- [Dataset entries]:
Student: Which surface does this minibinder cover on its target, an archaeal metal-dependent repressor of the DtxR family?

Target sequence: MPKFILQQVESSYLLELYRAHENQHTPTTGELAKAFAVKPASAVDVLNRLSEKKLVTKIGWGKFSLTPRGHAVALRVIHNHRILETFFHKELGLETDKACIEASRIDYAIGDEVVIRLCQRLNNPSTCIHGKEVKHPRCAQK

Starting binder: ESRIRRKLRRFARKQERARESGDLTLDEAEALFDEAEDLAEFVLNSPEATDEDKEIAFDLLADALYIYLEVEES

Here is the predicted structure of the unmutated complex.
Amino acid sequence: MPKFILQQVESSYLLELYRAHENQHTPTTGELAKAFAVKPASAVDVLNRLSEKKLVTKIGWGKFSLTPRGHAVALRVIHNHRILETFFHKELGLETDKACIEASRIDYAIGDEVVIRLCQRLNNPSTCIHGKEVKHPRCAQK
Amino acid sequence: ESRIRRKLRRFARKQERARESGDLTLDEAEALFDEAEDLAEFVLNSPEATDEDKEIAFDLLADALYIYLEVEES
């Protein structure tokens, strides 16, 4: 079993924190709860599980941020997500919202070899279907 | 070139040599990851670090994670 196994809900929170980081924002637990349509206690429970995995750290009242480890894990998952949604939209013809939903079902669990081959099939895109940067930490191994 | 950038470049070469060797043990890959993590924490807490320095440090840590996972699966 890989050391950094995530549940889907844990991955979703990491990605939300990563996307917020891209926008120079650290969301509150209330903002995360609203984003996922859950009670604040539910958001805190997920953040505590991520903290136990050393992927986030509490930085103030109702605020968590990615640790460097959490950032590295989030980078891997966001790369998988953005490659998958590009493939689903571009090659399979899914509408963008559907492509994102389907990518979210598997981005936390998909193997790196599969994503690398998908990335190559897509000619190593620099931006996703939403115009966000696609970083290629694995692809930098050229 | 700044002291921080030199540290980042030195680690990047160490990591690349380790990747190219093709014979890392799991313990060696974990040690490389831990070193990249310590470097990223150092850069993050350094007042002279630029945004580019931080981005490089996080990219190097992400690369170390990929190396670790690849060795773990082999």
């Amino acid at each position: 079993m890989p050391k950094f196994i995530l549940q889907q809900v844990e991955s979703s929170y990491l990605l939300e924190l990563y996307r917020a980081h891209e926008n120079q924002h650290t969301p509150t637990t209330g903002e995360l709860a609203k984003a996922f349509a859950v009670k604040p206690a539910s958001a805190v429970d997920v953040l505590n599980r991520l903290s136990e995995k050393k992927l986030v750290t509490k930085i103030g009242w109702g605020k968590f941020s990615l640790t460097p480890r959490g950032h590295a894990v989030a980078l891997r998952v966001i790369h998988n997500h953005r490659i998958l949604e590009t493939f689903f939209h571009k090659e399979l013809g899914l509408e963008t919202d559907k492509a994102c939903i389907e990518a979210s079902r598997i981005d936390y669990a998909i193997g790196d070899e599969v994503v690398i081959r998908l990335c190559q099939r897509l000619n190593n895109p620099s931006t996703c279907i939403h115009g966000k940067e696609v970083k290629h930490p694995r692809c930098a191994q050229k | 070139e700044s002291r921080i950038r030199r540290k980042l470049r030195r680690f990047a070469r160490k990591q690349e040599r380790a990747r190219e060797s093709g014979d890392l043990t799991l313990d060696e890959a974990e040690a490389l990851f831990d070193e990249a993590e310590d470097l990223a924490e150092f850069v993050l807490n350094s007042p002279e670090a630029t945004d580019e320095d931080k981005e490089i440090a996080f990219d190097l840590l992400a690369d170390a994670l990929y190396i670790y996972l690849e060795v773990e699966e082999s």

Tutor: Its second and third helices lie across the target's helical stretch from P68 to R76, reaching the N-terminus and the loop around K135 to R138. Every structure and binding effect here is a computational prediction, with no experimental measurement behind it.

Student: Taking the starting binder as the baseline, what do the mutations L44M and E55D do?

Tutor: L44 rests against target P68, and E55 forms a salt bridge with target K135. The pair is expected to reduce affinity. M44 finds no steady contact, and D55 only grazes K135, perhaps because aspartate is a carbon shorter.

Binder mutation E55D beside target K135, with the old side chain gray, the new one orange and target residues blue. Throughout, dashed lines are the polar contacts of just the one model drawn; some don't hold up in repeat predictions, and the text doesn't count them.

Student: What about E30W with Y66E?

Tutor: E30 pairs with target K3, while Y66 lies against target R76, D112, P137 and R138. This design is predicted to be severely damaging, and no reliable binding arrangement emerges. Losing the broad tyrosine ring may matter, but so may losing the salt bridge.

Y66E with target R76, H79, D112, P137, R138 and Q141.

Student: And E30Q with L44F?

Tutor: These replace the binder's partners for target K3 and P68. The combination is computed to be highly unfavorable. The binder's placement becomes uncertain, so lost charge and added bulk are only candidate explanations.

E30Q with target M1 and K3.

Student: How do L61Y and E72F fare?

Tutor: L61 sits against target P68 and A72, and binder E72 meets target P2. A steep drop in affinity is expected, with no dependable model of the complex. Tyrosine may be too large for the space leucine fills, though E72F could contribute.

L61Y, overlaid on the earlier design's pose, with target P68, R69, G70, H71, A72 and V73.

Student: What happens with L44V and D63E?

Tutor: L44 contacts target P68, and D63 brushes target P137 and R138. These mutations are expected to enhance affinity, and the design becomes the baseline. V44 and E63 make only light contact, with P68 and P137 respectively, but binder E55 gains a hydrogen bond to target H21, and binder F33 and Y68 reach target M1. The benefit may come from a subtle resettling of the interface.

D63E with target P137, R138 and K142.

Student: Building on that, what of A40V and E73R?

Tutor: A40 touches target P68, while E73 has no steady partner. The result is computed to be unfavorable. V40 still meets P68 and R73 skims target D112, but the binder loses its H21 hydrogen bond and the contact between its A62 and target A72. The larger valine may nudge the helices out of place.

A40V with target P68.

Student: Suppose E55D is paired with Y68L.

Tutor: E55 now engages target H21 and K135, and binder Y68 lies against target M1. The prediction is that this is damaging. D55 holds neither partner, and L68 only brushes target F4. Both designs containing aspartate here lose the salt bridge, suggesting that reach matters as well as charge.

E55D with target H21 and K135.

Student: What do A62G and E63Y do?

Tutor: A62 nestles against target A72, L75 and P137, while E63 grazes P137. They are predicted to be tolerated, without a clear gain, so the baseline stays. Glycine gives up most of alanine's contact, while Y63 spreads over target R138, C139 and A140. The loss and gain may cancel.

- [Aim of the task]:
Would you give the listing again, word for word?

- [Response box]:
Student: Which surface does this minibinder cover on its target, an archaeal metal-dependent repressor of the DtxR family?

Target sequence: MPKFILQQVESSYLLELYRAHENQHTPTTGELAKAFAVKPASAVDVLNRLSEKKLVTKIGWGKFSLTPRGHAVALRVIHNHRILETFFHKELGLETDKACIEASRIDYAIGDEVVIRLCQRLNNPSTCIHGKEVKHPRCAQK

Starting binder: ESRIRRKLRRFARKQERARESGDLTLDEAEALFDEAEDLAEFVLNSPEATDEDKEIAFDLLADALYIYLEVEES

Here is the predicted structure of the unmutated complex.
Amino acid sequence: MPKFILQQVESSYLLELYRAHENQHTPTTGELAKAFAVKPASAVDVLNRLSEKKLVTKIGWGKFSLTPRGHAVALRVIHNHRILETFFHKELGLETDKACIEASRIDYAIGDEVVIRLCQRLNNPSTCIHGKEVKHPRCAQK
Amino acid sequence: ESRIRRKLRRFARKQERARESGDLTLDEAEALFDEAEDLAEFVLNSPEATDEDKEIAFDLLADALYIYLEVEES
């Protein structure tokens, strides 16, 4: 079993924190709860599980941020997500919202070899279907 | 070139040599990851670090994670 196994809900929170980081924002637990349509206690429970995995750290009242480890894990998952949604939209013809939903079902669990081959099939895109940067930490191994 | 950038470049070469060797043990890959993590924490807490320095440090840590996972699966 890989050391950094995530549940889907844990991955979703990491990605939300990563996307917020891209926008120079650290969301509150209330903002995360609203984003996922859950009670604040539910958001805190997920953040505590991520903290136990050393992927986030509490930085103030109702605020968590990615640790460097959490950032590295989030980078891997966001790369998988953005490659998958590009493939689903571009090659399979899914509408963008559907492509994102389907990518979210598997981005936390998909193997790196599969994503690398998908990335190559897509000619190593620099931006996703939403115009966000696609970083290629694995692809930098050229 | 700044002291921080030199540290980042030195680690990047160490990591690349380790990747190219093709014979890392799991313990060696974990040690490389831990070193990249310590470097990223150092850069993050350094007042002279630029945004580019931080981005490089996080990219190097992400690369170390990929190396670790690849060795773990082999």
């Amino acid at each position: 079993m890989p050391k950094f196994i995530l549940q889907q809900v844990e991955s979703s929170y990491l990605l939300e924190l990563y996307r917020a980081h891209e926008n120079q924002h650290t969301p509150t637990t209330g903002e995360l709860a609203k984003a996922f349509a859950v009670k604040p206690a539910s958001a805190v429970d997920v953040l505590n599980r991520l903290s136990e995995k050393k992927l986030v750290t509490k930085i103030g009242w109702g605020k968590f941020s990615l640790t460097p480890r959490g950032h590295a894990v989030a980078l891997r998952v966001i790369h998988n997500h953005r490659i998958l949604e590009t493939f689903f939209h571009k090659e399979l013809g899914l509408e963008t919202d559907k492509a994102c939903i389907e990518a979210s079902r598997i981005d936390y669990a998909i193997g790196d070899e599969v994503v690398i081959r998908l990335c190559q099939r897509l000619n190593n895109p620099s931006t996703c279907i939403h115009g966000k940067e696609v970083k290629h930490p694995r692809c930098a191994q050229k | 070139e700044s002291r921080i950038r030199r540290k980042l470049r030195r680690f990047a070469r160490k990591q690349e040599r380790a990747r190219e060797s093709g014979d890392l043990t799991l313990d060696e890959a974990e040690a490389l990851f831990d070193e990249a993590e310590d470097l990223a924490e150092f850069v993050l807490n350094s007042p002279e670090a630029t945004d580019e320095d931080k981005e490089i440090a996080f990219d190097l840590l992400a690369d170390a994670l990929y190396i670790y996972l690849e060795v773990e699966e082999s």

Tutor: Its second and third helices lie across the target's helical stretch from P68 to R76, reaching the N-terminus and the loop around K135 to R138. Every structure and binding effect here is a computational prediction, with no experimental measurement behind it.

Student: Taking the starting binder as the baseline, what do the mutations L44M and E55D do?

Tutor: L44 rests against target P68, and E55 forms a salt bridge with target K135. The pair is expected to reduce affinity. M44 finds no steady contact, and D55 only grazes K135, perhaps because aspartate is a carbon shorter.

Binder mutation E55D beside target K135, with the old side chain gray, the new one orange and target residues blue. Throughout, dashed lines are the polar contacts of just the one model drawn; some don't hold up in repeat predictions, and the text doesn't count them.

Student: What about E30W with Y66E?

Tutor: E30 pairs with target K3, while Y66 lies against target R76, D112, P137 and R138. This design is predicted to be severely damaging, and no reliable binding arrangement emerges. Losing the broad tyrosine ring may matter, but so may losing the salt bridge.

Y66E with target R76, H79, D112, P137, R138 and Q141.

Student: And E30Q with L44F?

Tutor: These replace the binder's partners for target K3 and P68. The combination is computed to be highly unfavorable. The binder's placement becomes uncertain, so lost charge and added bulk are only candidate explanations.

E30Q with target M1 and K3.

Student: How do L61Y and E72F fare?

Tutor: L61 sits against target P68 and A72, and binder E72 meets target P2. A steep drop in affinity is expected, with no dependable model of the complex. Tyrosine may be too large for the space leucine fills, though E72F could contribute.

L61Y, overlaid on the earlier design's pose, with target P68, R69, G70, H71, A72 and V73.

Student: What happens with L44V and D63E?

Tutor: L44 contacts target P68, and D63 brushes target P137 and R138. These mutations are expected to enhance affinity, and the design becomes the baseline. V44 and E63 make only light contact, with P68 and P137 respectively, but binder E55 gains a hydrogen bond to target H21, and binder F33 and Y68 reach target M1. The benefit may come from a subtle resettling of the interface.

D63E with target P137, R138 and K142.

Student: Building on that, what of A40V and E73R?

Tutor: A40 touches target P68, while E73 has no steady partner. The result is computed to be unfavorable. V40 still meets P68 and R73 skims target D112, but the binder loses its H21 hydrogen bond and the contact between its A62 and target A72. The larger valine may nudge the helices out of place.

A40V with target P68.

Student: Suppose E55D is paired with Y68L.

Tutor: E55 now engages target H21 and K135, and binder Y68 lies against target M1. The prediction is that this is damaging. D55 holds neither partner, and L68 only brushes target F4. Both designs containing aspartate here lose the salt bridge, suggesting that reach matters as well as charge.

E55D with target H21 and K135.

Student: What do A62G and E63Y do?

Tutor: A62 nestles against target A72, L75 and P137, while E63 grazes P137. They are predicted to be tolerated, without a clear gain, so the baseline stays. Glycine gives up most of alanine's contact, while Y63 spreads over target R138, C139 and A140. The loss and gain may cancel.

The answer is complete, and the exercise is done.